(Dataset items)
::::::::
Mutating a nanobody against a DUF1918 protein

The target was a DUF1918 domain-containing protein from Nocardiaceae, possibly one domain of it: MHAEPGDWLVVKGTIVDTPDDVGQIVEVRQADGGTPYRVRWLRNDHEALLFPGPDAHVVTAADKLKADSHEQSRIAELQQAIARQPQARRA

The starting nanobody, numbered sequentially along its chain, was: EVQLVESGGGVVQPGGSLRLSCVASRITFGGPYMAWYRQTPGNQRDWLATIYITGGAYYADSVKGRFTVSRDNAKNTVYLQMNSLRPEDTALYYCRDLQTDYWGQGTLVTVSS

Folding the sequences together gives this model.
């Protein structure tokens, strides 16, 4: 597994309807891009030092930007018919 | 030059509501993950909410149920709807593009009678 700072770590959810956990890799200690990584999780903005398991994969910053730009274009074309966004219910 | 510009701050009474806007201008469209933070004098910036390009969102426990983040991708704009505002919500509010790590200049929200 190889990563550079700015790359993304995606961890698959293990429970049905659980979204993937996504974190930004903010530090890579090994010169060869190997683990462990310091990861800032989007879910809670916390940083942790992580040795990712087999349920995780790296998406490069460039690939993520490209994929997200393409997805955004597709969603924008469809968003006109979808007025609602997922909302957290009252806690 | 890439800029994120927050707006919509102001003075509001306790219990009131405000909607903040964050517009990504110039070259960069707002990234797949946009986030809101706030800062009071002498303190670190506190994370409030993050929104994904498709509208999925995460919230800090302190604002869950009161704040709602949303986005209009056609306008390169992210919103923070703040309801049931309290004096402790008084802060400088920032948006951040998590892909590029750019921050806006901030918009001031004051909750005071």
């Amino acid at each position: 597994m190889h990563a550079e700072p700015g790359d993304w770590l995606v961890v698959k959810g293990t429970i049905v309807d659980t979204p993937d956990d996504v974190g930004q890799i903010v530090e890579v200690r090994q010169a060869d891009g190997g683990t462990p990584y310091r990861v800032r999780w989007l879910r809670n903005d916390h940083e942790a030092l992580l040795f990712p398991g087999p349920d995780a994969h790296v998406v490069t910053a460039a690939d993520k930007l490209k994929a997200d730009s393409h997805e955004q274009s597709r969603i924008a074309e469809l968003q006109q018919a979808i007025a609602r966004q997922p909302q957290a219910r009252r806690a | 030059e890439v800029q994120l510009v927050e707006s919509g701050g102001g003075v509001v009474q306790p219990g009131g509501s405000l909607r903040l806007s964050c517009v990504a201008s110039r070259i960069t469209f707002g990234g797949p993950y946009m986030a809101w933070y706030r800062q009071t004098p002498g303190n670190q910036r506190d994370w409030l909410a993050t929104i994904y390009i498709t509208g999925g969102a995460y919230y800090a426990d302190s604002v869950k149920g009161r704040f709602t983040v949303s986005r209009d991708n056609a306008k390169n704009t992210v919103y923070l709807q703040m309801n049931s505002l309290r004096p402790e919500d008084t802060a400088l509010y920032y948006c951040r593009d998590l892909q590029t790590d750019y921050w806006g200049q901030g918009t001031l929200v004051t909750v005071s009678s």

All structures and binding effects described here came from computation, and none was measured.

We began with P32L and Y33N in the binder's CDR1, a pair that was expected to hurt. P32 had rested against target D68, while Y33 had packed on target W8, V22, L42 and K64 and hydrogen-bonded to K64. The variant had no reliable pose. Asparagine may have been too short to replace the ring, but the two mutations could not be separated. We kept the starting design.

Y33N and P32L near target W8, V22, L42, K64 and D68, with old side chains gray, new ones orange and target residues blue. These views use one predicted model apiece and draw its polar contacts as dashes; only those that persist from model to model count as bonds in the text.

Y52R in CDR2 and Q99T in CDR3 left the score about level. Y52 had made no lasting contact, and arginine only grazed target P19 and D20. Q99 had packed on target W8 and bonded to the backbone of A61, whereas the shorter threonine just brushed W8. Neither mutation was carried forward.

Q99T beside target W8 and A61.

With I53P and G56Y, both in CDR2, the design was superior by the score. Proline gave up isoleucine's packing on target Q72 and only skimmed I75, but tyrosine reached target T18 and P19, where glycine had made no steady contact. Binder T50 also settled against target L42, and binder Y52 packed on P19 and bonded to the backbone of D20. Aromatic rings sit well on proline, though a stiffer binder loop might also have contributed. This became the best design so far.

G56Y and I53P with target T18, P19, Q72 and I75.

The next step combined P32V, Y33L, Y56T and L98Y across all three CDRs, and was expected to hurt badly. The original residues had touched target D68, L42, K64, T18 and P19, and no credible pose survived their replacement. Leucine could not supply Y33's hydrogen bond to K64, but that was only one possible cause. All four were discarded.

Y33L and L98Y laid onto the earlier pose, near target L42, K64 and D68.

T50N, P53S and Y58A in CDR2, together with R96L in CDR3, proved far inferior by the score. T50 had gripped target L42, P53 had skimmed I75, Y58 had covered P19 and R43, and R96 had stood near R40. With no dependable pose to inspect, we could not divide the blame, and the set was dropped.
::::::::
[EXERCISE DESCRIPTION]
The answer must be an exact reproduction of all the records.

[RESPONSE FOR THIS EXERCISE]
Mutating a nanobody against a DUF1918 protein

The target was a DUF1918 domain-containing protein from Nocardiaceae, possibly one domain of it: MHAEPGDWLVVKGTIVDTPDDVGQIVEVRQADGGTPYRVRWLRNDHEALLFPGPDAHVVTAADKLKADSHEQSRIAELQQAIARQPQARRA

The starting nanobody, numbered sequentially along its chain, was: EVQLVESGGGVVQPGGSLRLSCVASRITFGGPYMAWYRQTPGNQRDWLATIYITGGAYYADSVKGRFTVSRDNAKNTVYLQMNSLRPEDTALYYCRDLQTDYWGQGTLVTVSS

Folding the sequences together gives this model.
């Protein structure tokens, strides 16, 4: 597994309807891009030092930007018919 | 030059509501993950909410149920709807593009009678 700072770590959810956990890799200690990584999780903005398991994969910053730009274009074309966004219910 | 510009701050009474806007201008469209933070004098910036390009969102426990983040991708704009505002919500509010790590200049929200 190889990563550079700015790359993304995606961890698959293990429970049905659980979204993937996504974190930004903010530090890579090994010169060869190997683990462990310091990861800032989007879910809670916390940083942790992580040795990712087999349920995780790296998406490069460039690939993520490209994929997200393409997805955004597709969603924008469809968003006109979808007025609602997922909302957290009252806690 | 890439800029994120927050707006919509102001003075509001306790219990009131405000909607903040964050517009990504110039070259960069707002990234797949946009986030809101706030800062009071002498303190670190506190994370409030993050929104994904498709509208999925995460919230800090302190604002869950009161704040709602949303986005209009056609306008390169992210919103923070703040309801049931309290004096402790008084802060400088920032948006951040998590892909590029750019921050806006901030918009001031004051909750005071």
């Amino acid at each position: 597994m190889h990563a550079e700072p700015g790359d993304w770590l995606v961890v698959k959810g293990t429970i049905v309807d659980t979204p993937d956990d996504v974190g930004q890799i903010v530090e890579v200690r090994q010169a060869d891009g190997g683990t462990p990584y310091r990861v800032r999780w989007l879910r809670n903005d916390h940083e942790a030092l992580l040795f990712p398991g087999p349920d995780a994969h790296v998406v490069t910053a460039a690939d993520k930007l490209k994929a997200d730009s393409h997805e955004q274009s597709r969603i924008a074309e469809l968003q006109q018919a979808i007025a609602r966004q997922p909302q957290a219910r009252r806690a | 030059e890439v800029q994120l510009v927050e707006s919509g701050g102001g003075v509001v009474q306790p219990g009131g509501s405000l909607r903040l806007s964050c517009v990504a201008s110039r070259i960069t469209f707002g990234g797949p993950y946009m986030a809101w933070y706030r800062q009071t004098p002498g303190n670190q910036r506190d994370w409030l909410a993050t929104i994904y390009i498709t509208g999925g969102a995460y919230y800090a426990d302190s604002v869950k149920g009161r704040f709602t983040v949303s986005r209009d991708n056609a306008k390169n704009t992210v919103y923070l709807q703040m309801n049931s505002l309290r004096p402790e919500d008084t802060a400088l509010y920032y948006c951040r593009d998590l892909q590029t790590d750019y921050w806006g200049q901030g918009t001031l929200v004051t909750v005071s009678s």

All structures and binding effects described here came from computation, and none was measured.

We began with P32L and Y33N in the binder's CDR1, a pair that was expected to hurt. P32 had rested against target D68, while Y33 had packed on target W8, V22, L42 and K64 and hydrogen-bonded to K64. The variant had no reliable pose. Asparagine may have been too short to replace the ring, but the two mutations could not be separated. We kept the starting design.

Y33N and P32L near target W8, V22, L42, K64 and D68, with old side chains gray, new ones orange and target residues blue. These views use one predicted model apiece and draw its polar contacts as dashes; only those that persist from model to model count as bonds in the text.

Y52R in CDR2 and Q99T in CDR3 left the score about level. Y52 had made no lasting contact, and arginine only grazed target P19 and D20. Q99 had packed on target W8 and bonded to the backbone of A61, whereas the shorter threonine just brushed W8. Neither mutation was carried forward.

Q99T beside target W8 and A61.

With I53P and G56Y, both in CDR2, the design was superior by the score. Proline gave up isoleucine's packing on target Q72 and only skimmed I75, but tyrosine reached target T18 and P19, where glycine had made no steady contact. Binder T50 also settled against target L42, and binder Y52 packed on P19 and bonded to the backbone of D20. Aromatic rings sit well on proline, though a stiffer binder loop might also have contributed. This became the best design so far.

G56Y and I53P with target T18, P19, Q72 and I75.

The next step combined P32V, Y33L, Y56T and L98Y across all three CDRs, and was expected to hurt badly. The original residues had touched target D68, L42, K64, T18 and P19, and no credible pose survived their replacement. Leucine could not supply Y33's hydrogen bond to K64, but that was only one possible cause. All four were discarded.

Y33L and L98Y laid onto the earlier pose, near target L42, K64 and D68.

T50N, P53S and Y58A in CDR2, together with R96L in CDR3, proved far inferior by the score. T50 had gripped target L42, P53 had skimmed I75, Y58 had covered P19 and R43, and R96 had stood near R40. With no dependable pose to inspect, we could not divide the blame, and the set was dropped.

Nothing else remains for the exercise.